The exact system prompt used in training/eval ships with the demo app in the GitHub repo.
Intended use & scope
- In scope: research on streaming/closed-loop monitoring agents; anomaly detection & alerting on metrics streams in the discriminate-then-alert regime.
- Out of scope: a certified production incident system; safety-critical automated remediation without a human; root-cause attribution as sole source of truth.
- Domain. Trained on a specific synthetic monitoring domain (network-link metrics; specific host-log incident types).
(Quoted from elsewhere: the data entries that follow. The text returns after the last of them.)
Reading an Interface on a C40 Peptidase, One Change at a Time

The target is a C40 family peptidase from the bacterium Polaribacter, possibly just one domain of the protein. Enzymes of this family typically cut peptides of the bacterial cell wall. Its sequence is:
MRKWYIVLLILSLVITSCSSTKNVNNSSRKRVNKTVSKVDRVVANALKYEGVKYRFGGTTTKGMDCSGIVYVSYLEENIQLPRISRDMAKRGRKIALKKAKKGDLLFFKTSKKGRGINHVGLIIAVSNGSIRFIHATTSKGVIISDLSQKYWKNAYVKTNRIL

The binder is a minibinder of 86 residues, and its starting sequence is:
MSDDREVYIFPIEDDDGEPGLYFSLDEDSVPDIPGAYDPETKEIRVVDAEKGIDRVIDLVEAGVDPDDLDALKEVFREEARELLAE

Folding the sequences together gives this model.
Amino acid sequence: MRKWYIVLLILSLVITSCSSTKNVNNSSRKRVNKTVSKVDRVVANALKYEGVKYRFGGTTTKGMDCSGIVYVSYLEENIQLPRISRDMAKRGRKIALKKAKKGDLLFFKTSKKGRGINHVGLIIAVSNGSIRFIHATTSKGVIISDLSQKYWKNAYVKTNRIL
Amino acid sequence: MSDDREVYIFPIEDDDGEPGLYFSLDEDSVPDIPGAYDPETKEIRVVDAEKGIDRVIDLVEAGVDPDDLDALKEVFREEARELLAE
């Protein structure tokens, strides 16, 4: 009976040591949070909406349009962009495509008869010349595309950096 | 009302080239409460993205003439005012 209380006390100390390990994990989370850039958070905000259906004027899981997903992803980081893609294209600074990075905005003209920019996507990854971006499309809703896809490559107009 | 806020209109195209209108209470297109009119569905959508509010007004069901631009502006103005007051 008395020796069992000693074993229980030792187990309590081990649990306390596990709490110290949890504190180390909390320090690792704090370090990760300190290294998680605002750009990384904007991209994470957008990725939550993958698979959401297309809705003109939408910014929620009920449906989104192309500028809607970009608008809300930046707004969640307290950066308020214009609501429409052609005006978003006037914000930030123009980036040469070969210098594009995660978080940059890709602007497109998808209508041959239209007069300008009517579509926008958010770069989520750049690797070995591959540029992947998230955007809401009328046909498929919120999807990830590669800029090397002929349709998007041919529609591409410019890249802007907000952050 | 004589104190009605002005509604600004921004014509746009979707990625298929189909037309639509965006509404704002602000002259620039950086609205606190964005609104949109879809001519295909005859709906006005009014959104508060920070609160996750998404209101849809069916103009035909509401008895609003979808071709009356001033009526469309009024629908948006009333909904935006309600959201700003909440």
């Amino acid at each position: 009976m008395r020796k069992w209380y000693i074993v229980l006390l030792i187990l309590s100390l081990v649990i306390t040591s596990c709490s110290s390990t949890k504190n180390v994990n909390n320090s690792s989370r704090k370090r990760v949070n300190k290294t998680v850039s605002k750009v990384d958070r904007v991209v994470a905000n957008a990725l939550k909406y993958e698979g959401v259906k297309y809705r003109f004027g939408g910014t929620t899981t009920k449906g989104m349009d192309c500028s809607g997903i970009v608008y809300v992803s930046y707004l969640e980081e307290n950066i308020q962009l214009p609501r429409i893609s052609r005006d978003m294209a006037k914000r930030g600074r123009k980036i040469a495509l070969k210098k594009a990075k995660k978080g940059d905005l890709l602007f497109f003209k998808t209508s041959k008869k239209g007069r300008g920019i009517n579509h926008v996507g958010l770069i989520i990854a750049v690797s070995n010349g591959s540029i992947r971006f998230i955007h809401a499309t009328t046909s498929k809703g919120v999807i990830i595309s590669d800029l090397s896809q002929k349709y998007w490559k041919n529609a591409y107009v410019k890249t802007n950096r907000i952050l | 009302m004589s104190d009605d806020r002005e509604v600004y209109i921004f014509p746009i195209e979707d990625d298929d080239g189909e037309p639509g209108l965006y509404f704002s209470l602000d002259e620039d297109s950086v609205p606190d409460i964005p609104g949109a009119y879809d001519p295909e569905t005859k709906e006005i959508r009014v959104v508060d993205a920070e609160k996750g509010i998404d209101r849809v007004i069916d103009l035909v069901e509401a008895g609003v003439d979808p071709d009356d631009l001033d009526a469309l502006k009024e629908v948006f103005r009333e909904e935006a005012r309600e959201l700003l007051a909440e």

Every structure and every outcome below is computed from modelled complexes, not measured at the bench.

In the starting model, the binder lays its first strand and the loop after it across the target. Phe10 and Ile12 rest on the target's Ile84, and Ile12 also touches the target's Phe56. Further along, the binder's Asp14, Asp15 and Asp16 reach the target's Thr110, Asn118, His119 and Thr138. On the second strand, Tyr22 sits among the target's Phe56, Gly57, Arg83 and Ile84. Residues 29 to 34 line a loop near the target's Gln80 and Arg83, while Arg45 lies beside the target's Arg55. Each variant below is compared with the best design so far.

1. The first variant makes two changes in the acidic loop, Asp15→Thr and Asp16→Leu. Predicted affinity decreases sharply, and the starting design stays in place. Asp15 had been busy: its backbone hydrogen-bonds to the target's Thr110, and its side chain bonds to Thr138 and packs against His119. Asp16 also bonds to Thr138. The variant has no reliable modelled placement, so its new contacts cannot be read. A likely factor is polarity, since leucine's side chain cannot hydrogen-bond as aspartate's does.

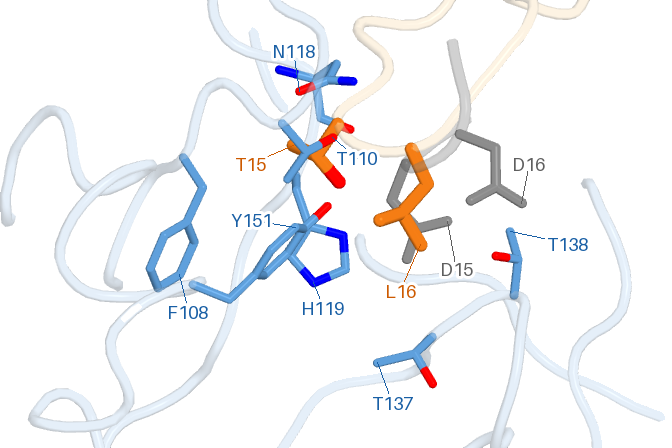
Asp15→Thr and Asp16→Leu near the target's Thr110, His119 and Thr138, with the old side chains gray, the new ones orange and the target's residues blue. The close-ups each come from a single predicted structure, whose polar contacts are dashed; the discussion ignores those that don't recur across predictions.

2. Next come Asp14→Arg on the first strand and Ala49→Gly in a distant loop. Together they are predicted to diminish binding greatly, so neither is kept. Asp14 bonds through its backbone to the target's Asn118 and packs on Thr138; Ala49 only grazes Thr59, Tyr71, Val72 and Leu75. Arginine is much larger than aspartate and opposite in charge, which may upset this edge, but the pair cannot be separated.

On arbitrary real host telemetry (raw CPU/memory, general syslog) it is out-of-distribution — the demo maps real host signals into the trained schema, and correctly stays quiet on a healthy machine, reacting to genuine sustained load. Treat detections as a preview.
Evaluation (held-out, deliberately zero-shot)
| Metric | value |
|---|---|
| Metrics detect / alert / false-alerts | 1.0 / 1.0 / 0 |
| Metrics root-cause | 0.75 |
| Logs detect / alert / false-alerts (this 1B tier) | 0.75 / 0.75 / 0 |
Sample sizes are small (n=16 metrics, n=12 logs) — read directional signals only. Full methodology and the research history (including negative results) are in the technical report.
Known limitations
- Root cause is weak on the harder cascade metric (~0.44) and is outside the real-time bar.
dns_failureis a stable blind spot;thermal_throttleshows run-to-run flips.- This is the metrics tier; the logs tier is a separate 4B model (not in this release).
License
MIT for the SMLR code and this modeling file. The base model is MiniCPM-derived and remains under its upstream license; downstream users are responsible for upstream license compliance.